COMPLAINTS APPLICANTS AND THE PROCEDURE BEFORE THE COURT
In the application, the applicants pointed out various violations of the rights guaranteed by the Convention, but the Court decided to submit their application for a response to the Republic of Serbia in connection with a possible violation of the right to life from Article 2 of the Convention.
DECISION OF THE COURT
The court did not consider it necessary to separately consider the complaint of the Republic of Serbia regarding the abuse of the right to petition by the applicant due to the presentation of untrue information (specifically, that an autopsy of B.Đ. was not performed) as well as the complaint of failure to exhaust domestic effective legal remedies, because the petition declared inadmissible for other reasons.
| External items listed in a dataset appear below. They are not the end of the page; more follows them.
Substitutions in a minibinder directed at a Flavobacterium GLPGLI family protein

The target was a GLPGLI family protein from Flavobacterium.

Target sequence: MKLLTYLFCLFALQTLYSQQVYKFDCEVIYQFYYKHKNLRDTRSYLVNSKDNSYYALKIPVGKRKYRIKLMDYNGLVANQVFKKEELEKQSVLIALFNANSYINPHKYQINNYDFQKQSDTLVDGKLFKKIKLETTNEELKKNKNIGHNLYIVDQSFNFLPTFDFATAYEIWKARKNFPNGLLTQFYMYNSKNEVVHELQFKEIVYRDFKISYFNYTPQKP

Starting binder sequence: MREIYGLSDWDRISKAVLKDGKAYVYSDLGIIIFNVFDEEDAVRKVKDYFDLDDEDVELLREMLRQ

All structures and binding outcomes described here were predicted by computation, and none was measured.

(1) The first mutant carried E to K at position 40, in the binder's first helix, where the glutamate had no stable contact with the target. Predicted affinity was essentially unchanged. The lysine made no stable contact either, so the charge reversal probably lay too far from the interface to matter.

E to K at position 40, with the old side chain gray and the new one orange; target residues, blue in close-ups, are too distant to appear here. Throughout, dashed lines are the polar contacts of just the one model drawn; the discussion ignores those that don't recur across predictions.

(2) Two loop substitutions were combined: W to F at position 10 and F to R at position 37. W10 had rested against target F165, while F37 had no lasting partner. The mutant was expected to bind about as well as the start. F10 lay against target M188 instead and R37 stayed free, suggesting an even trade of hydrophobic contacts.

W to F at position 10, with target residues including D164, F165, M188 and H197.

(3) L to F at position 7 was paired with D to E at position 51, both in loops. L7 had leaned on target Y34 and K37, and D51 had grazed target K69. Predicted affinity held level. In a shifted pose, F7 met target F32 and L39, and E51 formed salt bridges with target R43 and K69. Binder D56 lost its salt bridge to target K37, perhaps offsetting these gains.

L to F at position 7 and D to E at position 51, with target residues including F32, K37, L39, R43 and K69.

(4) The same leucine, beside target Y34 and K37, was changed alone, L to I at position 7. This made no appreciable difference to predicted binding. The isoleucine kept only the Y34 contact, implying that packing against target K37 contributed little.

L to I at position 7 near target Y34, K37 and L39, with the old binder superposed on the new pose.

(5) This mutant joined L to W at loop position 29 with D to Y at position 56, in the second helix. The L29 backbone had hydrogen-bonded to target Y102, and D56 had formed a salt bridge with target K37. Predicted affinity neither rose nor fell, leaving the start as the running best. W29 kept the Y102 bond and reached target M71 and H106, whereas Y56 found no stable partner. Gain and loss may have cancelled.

Pointing to its extensive practice, the Court pointed out that, based on Article 2 of the Convention, there is a positive obligation of the state to take measures to protect a person deprived of his liberty from self-harm, including suicide, in a situation where the state authorities knew or should have known that there is a real and imminent danger of such an act.
In order to determine whether the state authorities had or should have had knowledge of the risk of self-harm, a number of circumstances are assessed, such as a previous history of mental problems, the severity of the mental state, previous suicide attempts, the presence of suicidal thoughts and threats of suicide, as well as a state of mental and physical distraction.
In cases where domestic proceedings have been conducted on the basis of highlighted violations of the Convention, as a general rule it is not up to the Court to replace domestic authorities in determining the factual situation. The court is not bound by the factual situation established in the domestic proceedings, but convincing reasons are needed that would lead it to depart from it.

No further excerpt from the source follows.